The annoyance subsided. Petra agreed and shook Dean's sweat-soaked hand. Behind them, Ditto Caine coughed. Ex-Governor Caine was short in stature and slightly pudgy. Beneath his thick glasses were caved, beady eyes fit for a bird. His upper brow had equal hair volume to his entire head. The thick brown hair of his mustache concealed his mouth unless he spoke. The man was well dressed every time he made a public appearance, and while his clothing was as dapper as usual, he looked unkept due to the circumstances.

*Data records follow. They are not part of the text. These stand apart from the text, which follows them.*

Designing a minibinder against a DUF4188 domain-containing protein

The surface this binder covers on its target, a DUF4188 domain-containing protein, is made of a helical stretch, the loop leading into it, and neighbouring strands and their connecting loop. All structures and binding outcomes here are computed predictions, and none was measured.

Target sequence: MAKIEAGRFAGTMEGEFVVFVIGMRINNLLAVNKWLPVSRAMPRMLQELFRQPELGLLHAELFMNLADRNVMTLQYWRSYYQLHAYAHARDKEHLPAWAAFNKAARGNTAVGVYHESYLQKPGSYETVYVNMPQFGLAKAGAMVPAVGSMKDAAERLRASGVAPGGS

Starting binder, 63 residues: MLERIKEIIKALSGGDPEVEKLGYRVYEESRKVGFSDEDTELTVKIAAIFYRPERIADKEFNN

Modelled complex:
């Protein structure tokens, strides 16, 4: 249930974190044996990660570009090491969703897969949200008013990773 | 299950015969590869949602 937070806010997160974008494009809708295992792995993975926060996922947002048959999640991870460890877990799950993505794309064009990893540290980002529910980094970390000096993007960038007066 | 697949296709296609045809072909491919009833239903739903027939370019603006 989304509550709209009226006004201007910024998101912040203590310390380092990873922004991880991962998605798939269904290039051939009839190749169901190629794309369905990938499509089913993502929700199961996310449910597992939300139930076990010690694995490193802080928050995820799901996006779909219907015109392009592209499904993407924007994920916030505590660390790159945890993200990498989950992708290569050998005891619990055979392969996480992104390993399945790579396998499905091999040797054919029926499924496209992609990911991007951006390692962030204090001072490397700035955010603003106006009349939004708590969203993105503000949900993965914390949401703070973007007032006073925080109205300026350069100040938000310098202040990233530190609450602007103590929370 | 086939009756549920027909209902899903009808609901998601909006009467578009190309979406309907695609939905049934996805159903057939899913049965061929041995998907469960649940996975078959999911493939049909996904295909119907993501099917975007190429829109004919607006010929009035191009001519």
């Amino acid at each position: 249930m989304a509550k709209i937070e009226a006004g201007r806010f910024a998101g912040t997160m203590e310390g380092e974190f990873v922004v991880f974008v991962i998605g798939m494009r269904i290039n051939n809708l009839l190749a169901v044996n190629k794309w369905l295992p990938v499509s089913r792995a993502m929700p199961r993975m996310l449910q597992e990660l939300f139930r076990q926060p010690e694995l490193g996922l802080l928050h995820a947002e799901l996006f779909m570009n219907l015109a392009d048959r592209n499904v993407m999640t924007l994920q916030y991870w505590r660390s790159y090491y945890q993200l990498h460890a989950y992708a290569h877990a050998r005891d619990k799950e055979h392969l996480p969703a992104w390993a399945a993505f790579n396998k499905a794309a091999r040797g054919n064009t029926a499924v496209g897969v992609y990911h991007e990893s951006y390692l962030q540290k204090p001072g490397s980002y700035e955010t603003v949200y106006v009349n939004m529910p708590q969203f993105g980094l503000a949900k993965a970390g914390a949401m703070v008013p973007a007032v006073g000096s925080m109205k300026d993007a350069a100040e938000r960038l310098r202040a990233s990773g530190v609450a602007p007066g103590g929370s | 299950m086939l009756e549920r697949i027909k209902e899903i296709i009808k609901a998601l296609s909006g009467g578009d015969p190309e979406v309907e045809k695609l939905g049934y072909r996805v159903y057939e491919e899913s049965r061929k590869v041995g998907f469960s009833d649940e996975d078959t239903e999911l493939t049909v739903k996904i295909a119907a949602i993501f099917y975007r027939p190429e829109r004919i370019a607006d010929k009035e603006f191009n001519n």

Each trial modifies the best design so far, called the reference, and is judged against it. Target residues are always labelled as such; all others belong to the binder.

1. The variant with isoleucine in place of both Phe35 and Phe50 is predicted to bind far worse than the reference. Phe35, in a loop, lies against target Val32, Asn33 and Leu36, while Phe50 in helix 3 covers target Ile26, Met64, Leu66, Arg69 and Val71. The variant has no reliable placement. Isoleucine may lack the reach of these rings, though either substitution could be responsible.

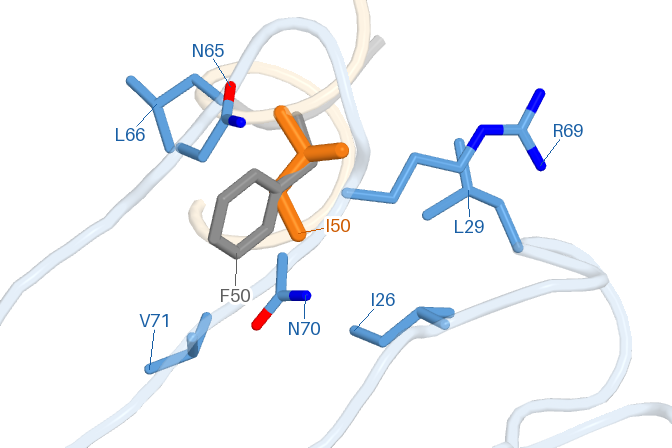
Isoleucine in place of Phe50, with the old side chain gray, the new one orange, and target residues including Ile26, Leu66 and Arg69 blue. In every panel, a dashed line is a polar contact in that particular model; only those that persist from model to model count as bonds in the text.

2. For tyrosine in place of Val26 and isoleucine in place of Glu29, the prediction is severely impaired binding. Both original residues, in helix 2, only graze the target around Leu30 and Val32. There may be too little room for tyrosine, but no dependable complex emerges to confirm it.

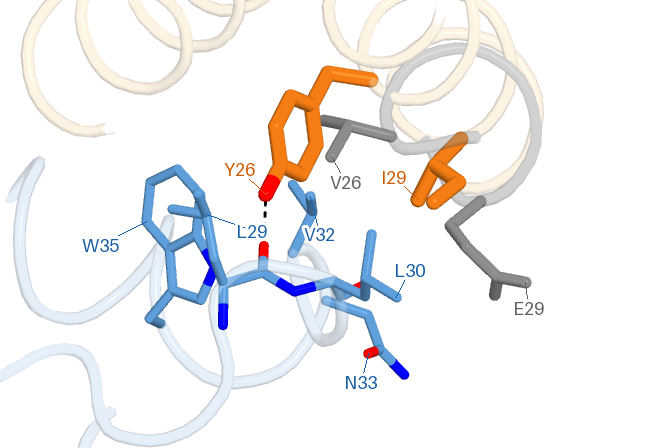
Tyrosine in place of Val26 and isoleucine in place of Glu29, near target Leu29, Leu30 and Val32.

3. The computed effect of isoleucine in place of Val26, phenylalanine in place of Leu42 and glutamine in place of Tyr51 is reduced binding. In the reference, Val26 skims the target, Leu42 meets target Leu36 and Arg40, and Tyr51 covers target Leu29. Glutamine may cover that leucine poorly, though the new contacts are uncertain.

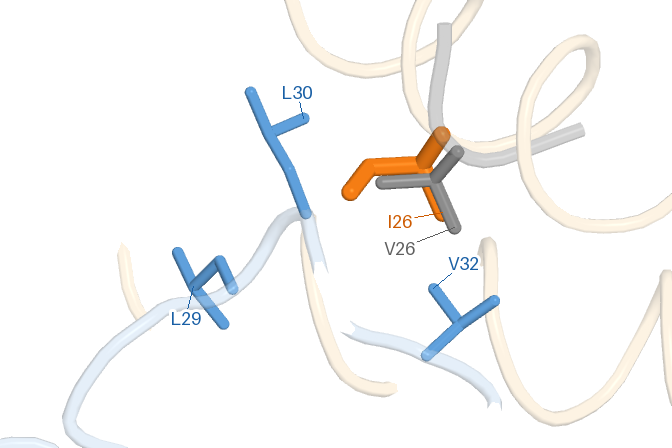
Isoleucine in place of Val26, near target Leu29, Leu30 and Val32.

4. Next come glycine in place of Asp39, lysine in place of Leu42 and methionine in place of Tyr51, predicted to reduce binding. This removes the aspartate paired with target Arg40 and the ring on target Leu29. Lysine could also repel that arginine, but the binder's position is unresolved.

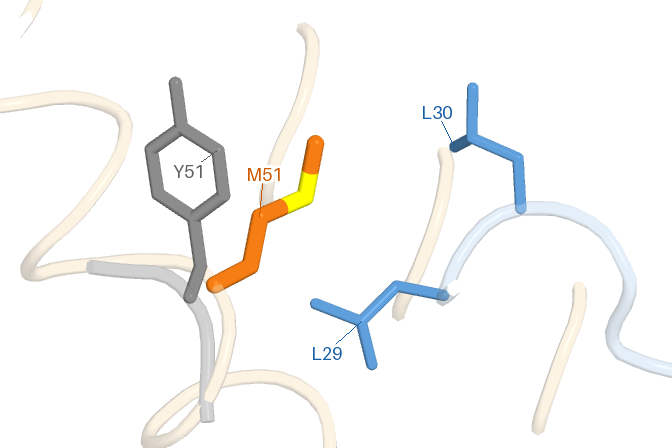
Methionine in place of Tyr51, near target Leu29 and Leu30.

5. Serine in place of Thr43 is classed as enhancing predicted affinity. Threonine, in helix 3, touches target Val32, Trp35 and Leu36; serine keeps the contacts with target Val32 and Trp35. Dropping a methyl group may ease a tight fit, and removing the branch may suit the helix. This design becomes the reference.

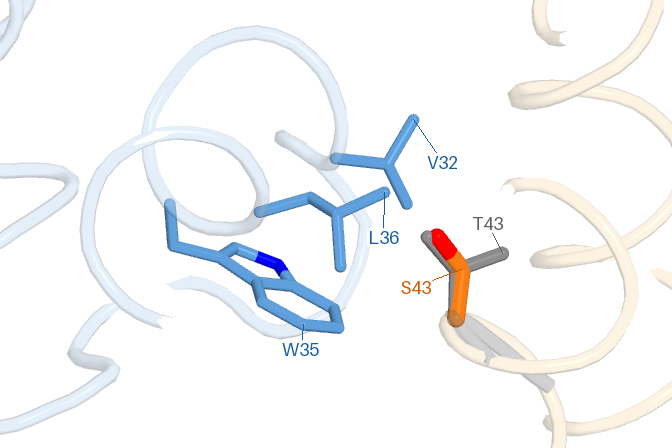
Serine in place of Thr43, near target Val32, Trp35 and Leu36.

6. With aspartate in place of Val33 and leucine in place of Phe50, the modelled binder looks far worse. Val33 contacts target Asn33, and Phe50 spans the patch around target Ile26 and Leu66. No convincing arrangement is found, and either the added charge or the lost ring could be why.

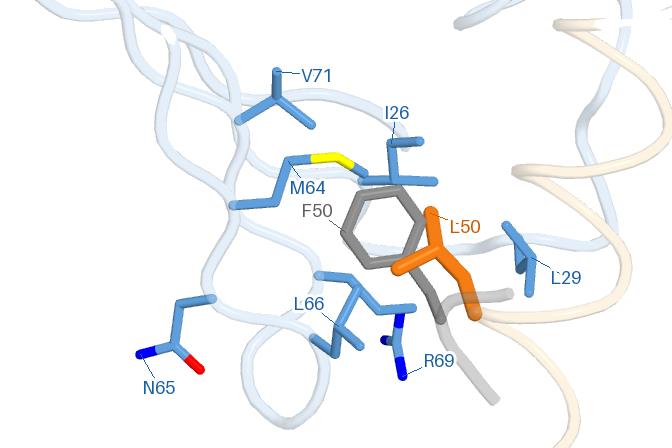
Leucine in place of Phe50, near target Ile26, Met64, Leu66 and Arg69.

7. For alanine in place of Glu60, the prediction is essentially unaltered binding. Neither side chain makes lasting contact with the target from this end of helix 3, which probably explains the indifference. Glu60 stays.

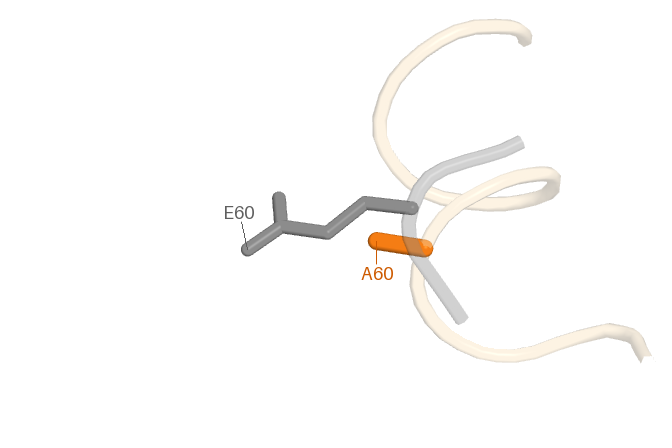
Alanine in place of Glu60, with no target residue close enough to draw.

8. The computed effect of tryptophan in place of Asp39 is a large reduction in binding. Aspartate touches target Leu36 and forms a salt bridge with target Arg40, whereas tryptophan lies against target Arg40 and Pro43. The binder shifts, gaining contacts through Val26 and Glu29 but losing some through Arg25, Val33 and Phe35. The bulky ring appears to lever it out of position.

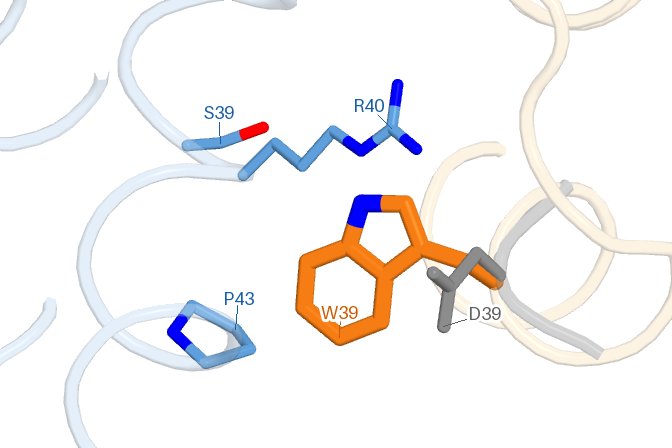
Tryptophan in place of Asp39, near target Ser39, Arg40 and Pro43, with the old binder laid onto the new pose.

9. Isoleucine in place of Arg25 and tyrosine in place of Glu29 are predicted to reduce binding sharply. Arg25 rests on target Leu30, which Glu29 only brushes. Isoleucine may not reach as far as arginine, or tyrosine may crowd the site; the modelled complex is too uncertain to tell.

"I will be heading off now, Dean. Please publicize the town hall to the best of your company's ability. It will be a closed affair; even if I don't agree with your choices of reporters, they will be allowed in. Long live 'independent press' and all." Caine squinted down his nose at Petra and Ben, despite being significantly shorter than Ben and eye-level with Petra. He strutted out the door and into the public eye once again, his demeanor giving away none of the anxiety he showed moments before to Mr. Hayes. Petra wondered how much of Caine's anxiety they had seen, and how much more lay underneath.